PIM has almost a singular role to play in this regard, as the country’s premier postgraduate institute, and the initiative it took to form the Innovative Forum was timely. Management, in fact, is a major contributor that impacts the country’s socioeconomic matrix. Therefore, the onus cast on PIM as being the pacesetter, more specifically in business, management and professional education could, indeed, be interpreted as an indirect mandate bestowed on it by society at large. Thus, the newly formed forum heralds a new chapter in PIM’s gamut of activities.
The main objective of this historic event, as spelled out by PIM’s Acting Director Dr. Ajantha S. Dharmasiri, is to collectively brainstorm how to improve PIM by way of differentiating the products of the institute in its teaching process, research endeavours and imparting of knowledge.
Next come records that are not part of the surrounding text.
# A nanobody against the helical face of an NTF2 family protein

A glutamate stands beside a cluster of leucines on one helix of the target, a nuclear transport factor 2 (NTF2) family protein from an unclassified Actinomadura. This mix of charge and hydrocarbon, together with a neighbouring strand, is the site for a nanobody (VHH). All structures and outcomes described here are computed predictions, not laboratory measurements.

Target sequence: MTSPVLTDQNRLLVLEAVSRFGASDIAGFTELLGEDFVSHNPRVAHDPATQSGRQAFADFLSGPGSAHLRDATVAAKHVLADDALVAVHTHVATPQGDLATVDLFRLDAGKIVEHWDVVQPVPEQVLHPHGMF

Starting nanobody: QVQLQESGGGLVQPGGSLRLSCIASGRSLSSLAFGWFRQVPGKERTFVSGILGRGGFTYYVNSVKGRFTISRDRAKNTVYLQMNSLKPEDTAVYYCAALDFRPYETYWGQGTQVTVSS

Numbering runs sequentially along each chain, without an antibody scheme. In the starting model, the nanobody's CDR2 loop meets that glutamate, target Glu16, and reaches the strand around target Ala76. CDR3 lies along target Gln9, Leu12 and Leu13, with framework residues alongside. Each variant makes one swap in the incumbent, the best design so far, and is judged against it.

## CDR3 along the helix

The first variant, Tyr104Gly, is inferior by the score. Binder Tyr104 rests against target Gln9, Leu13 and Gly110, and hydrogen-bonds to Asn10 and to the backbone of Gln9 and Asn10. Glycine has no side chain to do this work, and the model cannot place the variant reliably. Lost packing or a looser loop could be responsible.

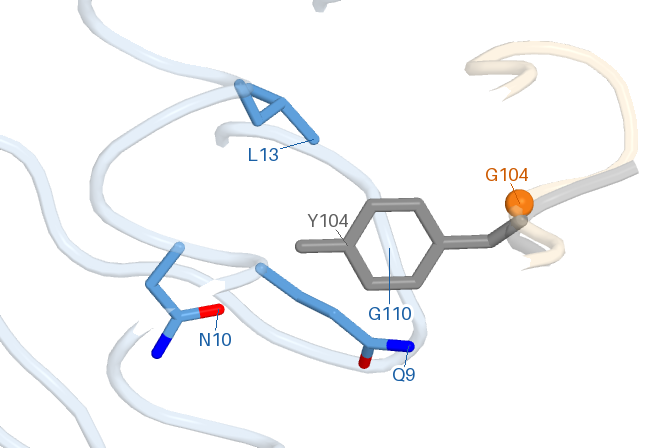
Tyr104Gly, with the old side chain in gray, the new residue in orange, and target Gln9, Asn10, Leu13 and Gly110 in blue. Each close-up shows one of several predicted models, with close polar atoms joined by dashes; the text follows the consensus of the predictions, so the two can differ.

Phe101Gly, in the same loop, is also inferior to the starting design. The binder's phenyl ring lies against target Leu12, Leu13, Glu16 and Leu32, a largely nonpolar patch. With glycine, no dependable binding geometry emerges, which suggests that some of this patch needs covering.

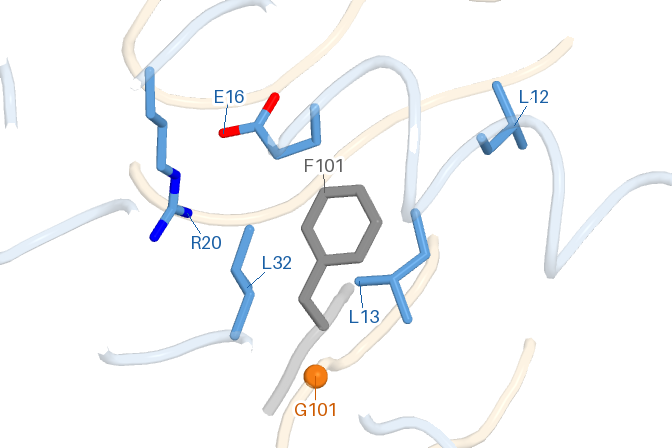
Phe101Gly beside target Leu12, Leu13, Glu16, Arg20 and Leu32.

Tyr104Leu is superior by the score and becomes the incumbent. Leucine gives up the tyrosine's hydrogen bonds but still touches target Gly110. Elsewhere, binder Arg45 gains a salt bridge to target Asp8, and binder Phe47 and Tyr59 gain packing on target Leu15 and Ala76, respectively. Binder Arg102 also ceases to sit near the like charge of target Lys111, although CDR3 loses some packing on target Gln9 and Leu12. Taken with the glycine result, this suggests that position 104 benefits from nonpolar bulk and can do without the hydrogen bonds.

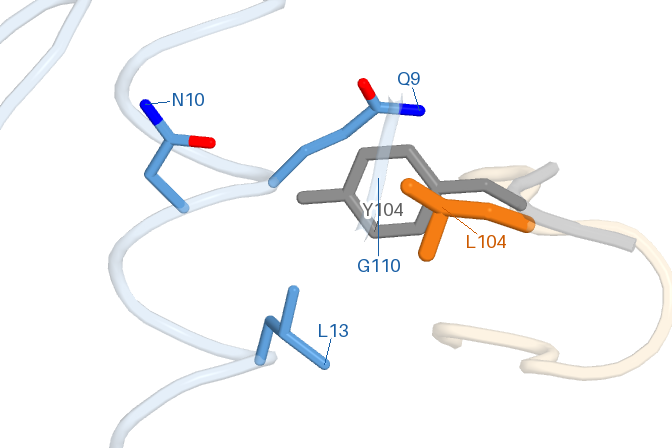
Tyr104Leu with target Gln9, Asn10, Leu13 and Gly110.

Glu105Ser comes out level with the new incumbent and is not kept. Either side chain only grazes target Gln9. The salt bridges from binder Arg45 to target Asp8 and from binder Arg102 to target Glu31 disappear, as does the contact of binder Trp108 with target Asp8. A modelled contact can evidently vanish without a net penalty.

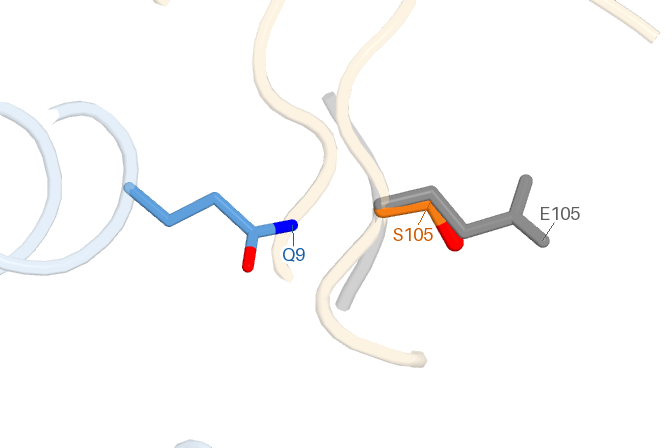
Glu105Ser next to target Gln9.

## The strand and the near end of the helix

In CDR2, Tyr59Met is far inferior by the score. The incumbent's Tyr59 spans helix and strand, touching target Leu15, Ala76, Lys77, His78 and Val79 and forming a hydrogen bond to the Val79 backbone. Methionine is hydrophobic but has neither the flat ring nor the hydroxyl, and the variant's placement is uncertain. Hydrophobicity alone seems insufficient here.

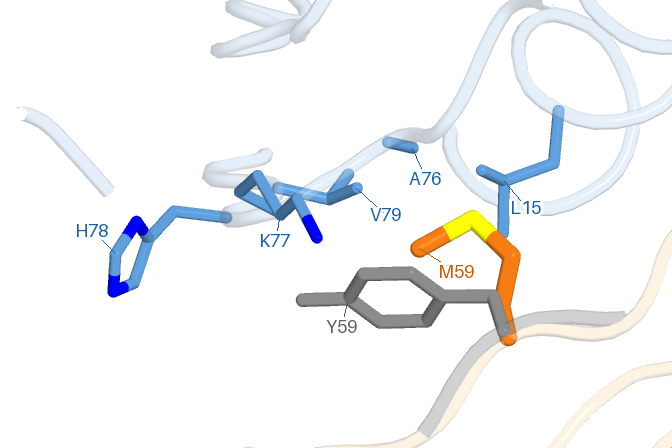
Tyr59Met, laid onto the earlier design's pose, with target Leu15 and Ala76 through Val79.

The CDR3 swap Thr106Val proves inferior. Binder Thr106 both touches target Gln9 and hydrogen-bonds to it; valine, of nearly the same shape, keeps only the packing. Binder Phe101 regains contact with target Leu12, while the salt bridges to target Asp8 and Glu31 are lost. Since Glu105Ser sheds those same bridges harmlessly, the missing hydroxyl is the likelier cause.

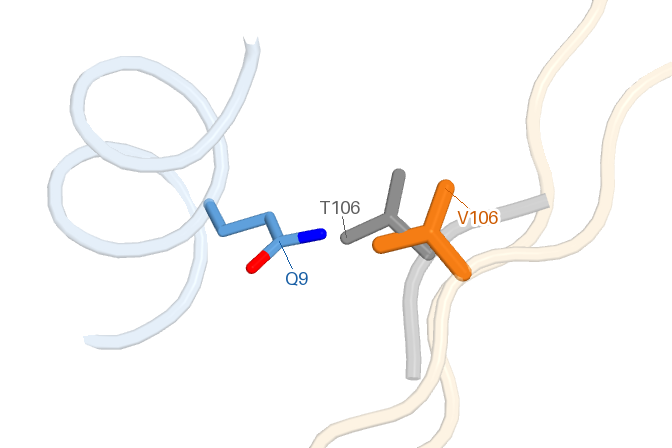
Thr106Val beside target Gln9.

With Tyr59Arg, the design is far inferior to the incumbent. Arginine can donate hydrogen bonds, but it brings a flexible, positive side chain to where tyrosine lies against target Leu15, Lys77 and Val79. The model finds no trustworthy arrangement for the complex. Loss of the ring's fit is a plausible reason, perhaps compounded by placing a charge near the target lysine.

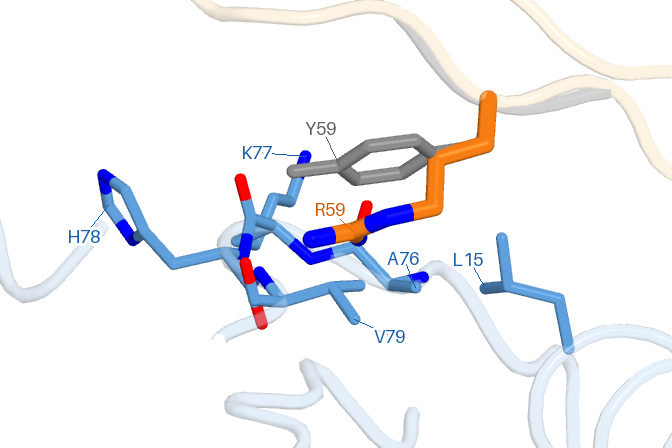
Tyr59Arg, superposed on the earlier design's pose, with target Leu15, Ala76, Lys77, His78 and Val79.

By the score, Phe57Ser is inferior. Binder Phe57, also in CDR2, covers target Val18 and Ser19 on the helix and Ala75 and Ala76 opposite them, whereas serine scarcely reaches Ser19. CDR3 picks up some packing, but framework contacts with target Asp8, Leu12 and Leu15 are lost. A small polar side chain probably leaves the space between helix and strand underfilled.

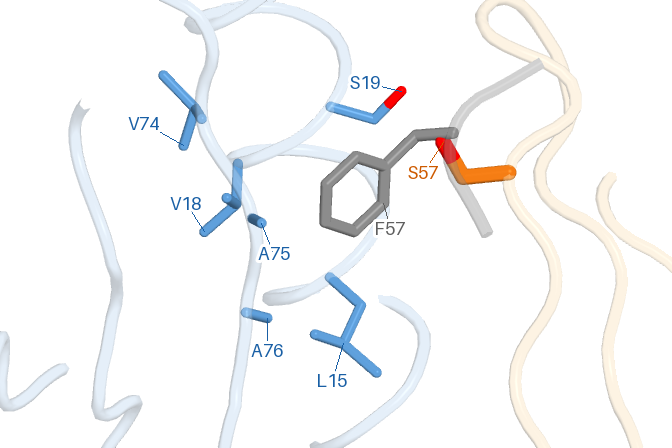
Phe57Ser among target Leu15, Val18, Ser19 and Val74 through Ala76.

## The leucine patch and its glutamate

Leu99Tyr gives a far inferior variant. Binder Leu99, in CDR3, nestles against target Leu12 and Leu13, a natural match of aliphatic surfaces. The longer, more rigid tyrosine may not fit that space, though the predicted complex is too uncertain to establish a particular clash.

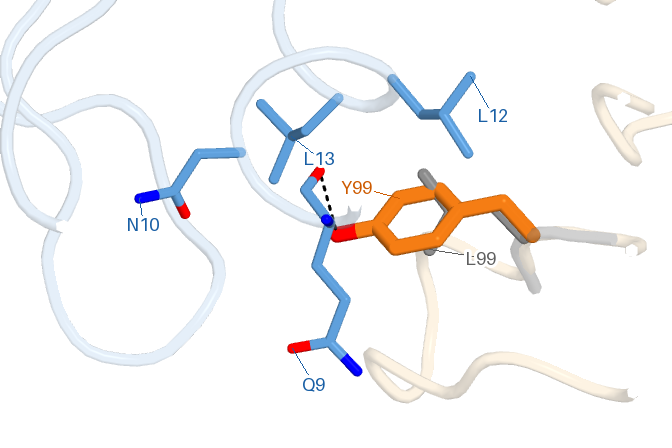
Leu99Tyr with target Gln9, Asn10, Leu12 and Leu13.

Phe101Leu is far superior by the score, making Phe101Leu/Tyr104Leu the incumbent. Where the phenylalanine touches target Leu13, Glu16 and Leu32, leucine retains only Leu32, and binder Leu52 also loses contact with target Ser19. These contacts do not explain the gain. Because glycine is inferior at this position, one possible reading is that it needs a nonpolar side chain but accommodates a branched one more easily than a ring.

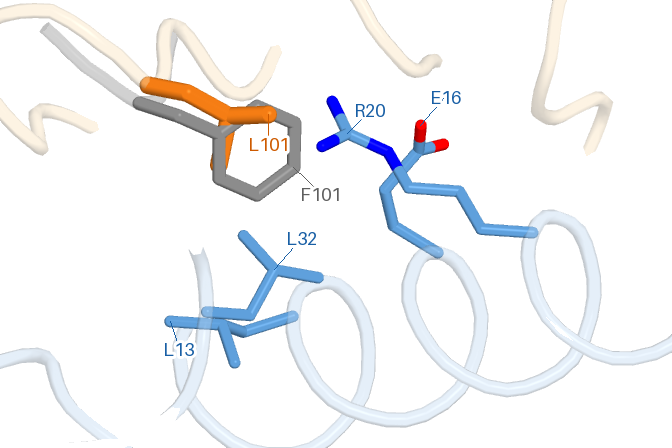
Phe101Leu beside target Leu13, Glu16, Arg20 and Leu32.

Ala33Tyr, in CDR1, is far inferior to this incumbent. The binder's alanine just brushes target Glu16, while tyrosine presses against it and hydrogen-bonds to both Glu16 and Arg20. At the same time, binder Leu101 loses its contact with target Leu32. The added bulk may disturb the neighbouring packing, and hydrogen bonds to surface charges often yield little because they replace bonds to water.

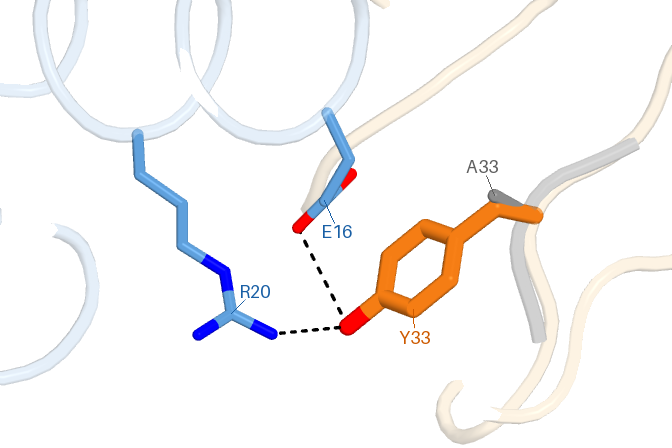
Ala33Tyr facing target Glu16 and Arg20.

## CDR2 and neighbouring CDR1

He said that the initiative taken was in line with PIM’s theme of ‘Igniting Human Imagination’.
Among the many features of this novel event was the presentation made by Prof. Ajith Alwis of the Moratuwa University, on ‘Innovation for Education: What PIM can do differently’. In fact, the crux of the presentation was ‘How to take the PIM forward’.
In a nutshell, the gist of his presentation revolved around the concept that PIM needs to explore ways and means of reaching excellence in whatever it does. Furthermore, Prof. Alwis opined that the institute’s teaching should go hand-in-hand with research, as it is research that feeds and enriches existing knowledge.
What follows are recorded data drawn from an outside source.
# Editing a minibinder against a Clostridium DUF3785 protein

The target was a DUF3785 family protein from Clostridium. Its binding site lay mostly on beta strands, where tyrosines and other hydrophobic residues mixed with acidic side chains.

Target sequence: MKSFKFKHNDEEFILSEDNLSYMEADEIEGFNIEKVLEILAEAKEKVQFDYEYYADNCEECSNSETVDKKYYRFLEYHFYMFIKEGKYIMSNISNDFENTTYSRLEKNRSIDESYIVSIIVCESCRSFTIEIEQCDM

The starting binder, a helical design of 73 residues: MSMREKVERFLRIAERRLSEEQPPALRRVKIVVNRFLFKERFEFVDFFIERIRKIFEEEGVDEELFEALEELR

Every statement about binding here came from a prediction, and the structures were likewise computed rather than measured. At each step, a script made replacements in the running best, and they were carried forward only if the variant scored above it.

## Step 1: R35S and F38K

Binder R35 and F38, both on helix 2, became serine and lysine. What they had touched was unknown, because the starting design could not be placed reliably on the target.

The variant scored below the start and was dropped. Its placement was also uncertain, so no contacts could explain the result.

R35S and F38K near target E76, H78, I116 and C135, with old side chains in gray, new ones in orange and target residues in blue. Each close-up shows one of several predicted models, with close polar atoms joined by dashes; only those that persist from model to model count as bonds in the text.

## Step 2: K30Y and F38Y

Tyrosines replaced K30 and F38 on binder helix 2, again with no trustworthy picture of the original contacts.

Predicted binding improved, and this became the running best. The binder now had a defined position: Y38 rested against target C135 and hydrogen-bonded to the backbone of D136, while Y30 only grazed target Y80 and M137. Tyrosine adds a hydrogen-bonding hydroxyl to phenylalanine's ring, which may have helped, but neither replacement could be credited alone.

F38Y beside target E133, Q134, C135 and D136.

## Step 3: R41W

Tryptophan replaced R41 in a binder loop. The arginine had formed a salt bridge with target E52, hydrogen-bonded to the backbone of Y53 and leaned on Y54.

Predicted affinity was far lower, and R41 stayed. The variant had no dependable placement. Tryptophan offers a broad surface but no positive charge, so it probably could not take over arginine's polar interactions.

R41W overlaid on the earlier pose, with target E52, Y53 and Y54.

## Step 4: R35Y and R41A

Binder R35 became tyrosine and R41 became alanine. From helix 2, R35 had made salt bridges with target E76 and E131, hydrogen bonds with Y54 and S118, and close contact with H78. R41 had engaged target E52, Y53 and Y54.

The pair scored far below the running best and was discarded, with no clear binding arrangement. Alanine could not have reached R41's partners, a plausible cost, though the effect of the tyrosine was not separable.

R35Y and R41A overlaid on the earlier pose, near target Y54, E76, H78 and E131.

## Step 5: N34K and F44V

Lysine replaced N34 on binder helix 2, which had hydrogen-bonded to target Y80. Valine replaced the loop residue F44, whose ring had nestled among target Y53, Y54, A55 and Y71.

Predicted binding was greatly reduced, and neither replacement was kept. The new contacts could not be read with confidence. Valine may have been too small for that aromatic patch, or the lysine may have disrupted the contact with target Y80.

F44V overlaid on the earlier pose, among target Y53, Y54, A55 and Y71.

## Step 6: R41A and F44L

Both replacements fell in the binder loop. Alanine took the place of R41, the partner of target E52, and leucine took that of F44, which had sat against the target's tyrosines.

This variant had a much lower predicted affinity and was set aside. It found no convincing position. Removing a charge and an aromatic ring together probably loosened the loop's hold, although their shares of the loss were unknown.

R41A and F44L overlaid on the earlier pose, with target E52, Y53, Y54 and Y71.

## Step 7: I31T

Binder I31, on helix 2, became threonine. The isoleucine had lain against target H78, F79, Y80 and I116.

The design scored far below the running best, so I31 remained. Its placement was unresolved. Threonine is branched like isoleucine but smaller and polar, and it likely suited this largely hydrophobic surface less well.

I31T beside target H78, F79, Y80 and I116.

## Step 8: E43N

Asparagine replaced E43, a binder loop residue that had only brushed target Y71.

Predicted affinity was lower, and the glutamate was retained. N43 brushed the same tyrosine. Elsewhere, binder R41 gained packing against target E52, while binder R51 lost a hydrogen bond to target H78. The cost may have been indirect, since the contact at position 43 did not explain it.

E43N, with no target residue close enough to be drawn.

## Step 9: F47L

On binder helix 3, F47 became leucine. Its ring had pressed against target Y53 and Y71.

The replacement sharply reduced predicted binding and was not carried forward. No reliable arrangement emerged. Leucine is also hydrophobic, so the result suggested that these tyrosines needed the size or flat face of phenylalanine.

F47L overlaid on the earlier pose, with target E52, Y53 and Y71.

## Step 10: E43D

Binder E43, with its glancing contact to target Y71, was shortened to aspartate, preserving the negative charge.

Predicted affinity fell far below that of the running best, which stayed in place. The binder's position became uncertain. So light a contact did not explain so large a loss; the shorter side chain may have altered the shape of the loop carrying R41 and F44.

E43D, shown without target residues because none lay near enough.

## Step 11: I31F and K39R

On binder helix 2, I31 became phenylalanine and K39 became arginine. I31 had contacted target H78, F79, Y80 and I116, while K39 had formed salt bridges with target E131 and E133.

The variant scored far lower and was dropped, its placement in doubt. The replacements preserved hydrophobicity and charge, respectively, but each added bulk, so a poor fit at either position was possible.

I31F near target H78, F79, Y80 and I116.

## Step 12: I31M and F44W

The nexus between research and education would, for certain, make PIM’s teaching unique and extraordinary. He stated that education should be a by-product of innovation, invention, creativity and curiosity. According to him, the four ways to identify and define a challenge is by product innovation, process innovation, customer expectations and business models.
The approaches to be followed in this regard are shedding myopic attitudes and encouraging paradigm shifts. For any institute like PIM the means of salvation is through innovation and there’s hardly any other alternative.